Keadilan Tanpa Pandang Bulu
Islam juga mengajarkan bahwa keadilan berlaku untuk seluruh umat manusia, tanpa memandang latar belakang keyakinannya. Jangan pernah merasa bebas berbuat semena-mena kepada mereka yang berbeda iman. Perlu diingat bahwa doa orang yang terzalimi memiliki “jalur khusus” untuk dikabulkan oleh Allah SWT.
Rasulullah SAW memberikan peringatan keras:
“Waspadalah terhadap doa orang yang terzalimi, karena sesungguhnya tidak ada hijab (penghalang) antara doanya dengan Allah.” (HR. Bukhari)
Kalimat ini menegaskan bahwa Allah Maha Mendengar rintihan hamba-Nya yang disakiti, terlepas dari apa pun status agamanya.
Mengadu Hanya kepada Allah
Jika saat ini Anda merasa sedang berada dalam posisi yang dizalimi, janganlah membalas dengan keburukan yang serupa. Kembalikanlah segalanya kepada Allah SWT, Zat Yang Maha Melindungi dan Maha Mengetahui segala sesuatu yang tersembunyi. Yakinlah bahwa tidak ada satu pun kekuatan di dunia ini yang sanggup menandingi kekuasaan-Nya.
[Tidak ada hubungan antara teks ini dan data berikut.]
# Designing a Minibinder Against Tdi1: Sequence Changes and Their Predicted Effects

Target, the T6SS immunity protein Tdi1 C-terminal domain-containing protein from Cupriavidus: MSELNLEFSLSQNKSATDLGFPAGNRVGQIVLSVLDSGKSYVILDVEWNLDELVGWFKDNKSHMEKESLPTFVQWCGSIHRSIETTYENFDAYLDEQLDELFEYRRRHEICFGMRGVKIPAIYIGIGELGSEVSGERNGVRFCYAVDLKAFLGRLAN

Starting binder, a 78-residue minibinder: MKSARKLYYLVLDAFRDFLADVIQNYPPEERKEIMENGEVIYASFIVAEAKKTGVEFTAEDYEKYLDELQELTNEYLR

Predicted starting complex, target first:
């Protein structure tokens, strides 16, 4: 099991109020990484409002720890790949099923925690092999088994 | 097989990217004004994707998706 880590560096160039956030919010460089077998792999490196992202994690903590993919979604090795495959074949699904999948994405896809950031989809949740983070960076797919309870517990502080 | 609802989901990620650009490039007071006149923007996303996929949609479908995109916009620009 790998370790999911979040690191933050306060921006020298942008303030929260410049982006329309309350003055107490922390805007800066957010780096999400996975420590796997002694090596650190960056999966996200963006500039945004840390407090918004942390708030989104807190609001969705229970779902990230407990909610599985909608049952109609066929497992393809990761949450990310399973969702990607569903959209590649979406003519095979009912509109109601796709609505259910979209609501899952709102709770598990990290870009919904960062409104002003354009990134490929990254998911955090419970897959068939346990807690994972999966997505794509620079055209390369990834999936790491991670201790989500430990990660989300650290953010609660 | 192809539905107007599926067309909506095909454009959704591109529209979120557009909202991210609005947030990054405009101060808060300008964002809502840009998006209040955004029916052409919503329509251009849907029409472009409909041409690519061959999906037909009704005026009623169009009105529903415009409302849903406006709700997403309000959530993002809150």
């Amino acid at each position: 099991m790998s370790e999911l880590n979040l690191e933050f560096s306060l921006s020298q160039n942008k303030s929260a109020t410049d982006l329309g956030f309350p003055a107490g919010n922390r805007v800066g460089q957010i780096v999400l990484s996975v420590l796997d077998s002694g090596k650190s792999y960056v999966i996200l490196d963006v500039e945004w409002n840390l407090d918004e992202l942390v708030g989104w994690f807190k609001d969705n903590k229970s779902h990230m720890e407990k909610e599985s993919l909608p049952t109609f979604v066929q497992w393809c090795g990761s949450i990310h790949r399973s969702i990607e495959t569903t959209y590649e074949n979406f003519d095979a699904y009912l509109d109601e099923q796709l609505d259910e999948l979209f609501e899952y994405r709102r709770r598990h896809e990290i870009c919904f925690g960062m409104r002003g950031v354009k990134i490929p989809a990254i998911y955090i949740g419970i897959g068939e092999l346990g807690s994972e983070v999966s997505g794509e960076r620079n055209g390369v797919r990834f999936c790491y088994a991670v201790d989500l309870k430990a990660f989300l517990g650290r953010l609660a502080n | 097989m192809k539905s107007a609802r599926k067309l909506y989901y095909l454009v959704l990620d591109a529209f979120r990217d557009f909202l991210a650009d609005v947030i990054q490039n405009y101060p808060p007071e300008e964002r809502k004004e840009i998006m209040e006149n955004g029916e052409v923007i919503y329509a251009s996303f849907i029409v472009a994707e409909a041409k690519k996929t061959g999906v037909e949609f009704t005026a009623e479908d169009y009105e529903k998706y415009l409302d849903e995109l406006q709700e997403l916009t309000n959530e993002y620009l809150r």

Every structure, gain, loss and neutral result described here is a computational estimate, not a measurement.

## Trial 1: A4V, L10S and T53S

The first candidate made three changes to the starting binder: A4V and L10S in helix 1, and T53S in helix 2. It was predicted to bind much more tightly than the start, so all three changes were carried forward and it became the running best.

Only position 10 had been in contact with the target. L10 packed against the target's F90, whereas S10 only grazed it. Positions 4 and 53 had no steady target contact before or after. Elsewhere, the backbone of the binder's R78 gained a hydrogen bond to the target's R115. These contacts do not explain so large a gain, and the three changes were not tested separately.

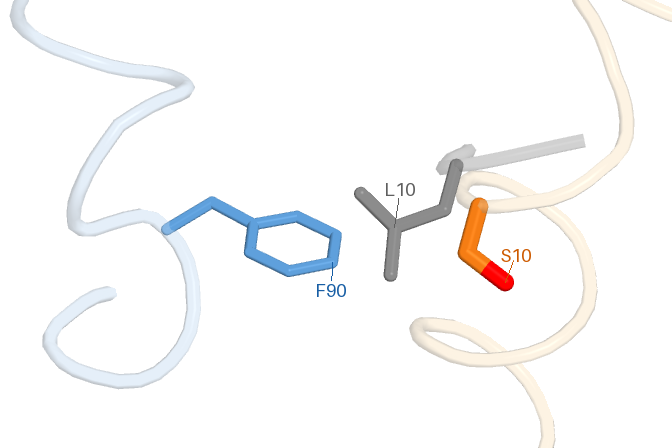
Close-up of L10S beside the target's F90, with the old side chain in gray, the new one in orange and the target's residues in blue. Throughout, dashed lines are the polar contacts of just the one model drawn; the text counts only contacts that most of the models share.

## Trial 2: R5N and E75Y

Untaian Doa Saat Menghadapi Kezaliman
Terdapat dua doa utama dari para nabi yang bisa kita amalkan saat menghadapi tekanan atau perlakuan buruk dari orang lain:
1. Doa Nabi Musa AS (QS. Al-Qashas: 21) Doa ini dibaca saat Nabi Musa memohon perlindungan dari kejaran pasukan Fir’aun:
رَبِّ نَجِّنِىۡ مِنَ الۡقَوۡمِ الظّٰلِمِيۡنَ
“Ya Tuhanku, selamatkanlah aku dari orang-orang yang zalim itu.”
2. Doa Nabi Yunus AS (QS. Al-Anbiya: 87) Doa ini dibaca saat beliau berada dalam kesulitan besar di dalam perut ikan paus. Doa ini mengandung pengakuan akan kebesaran Allah dan permohonan ampun atas kekhilafan diri:
لَّاۤ اِلٰهَ اِلَّاۤ اَنۡتَ سُبۡحٰنَكَ ۖ اِنِّىۡ كُنۡتُ مِنَ الظّٰلِمِيۡنَ
“Tidak ada Tuhan selain Engkau, Mahasuci Engkau. Sesungguhnya aku termasuk orang-orang yang zalim.”
Semoga dengan memahami hakikat keadilan ini, kita terhindar dari perilaku menzalimi orang lain dan senantiasa berada dalam perlindungan-Nya saat menghadapi ujian kehidupan.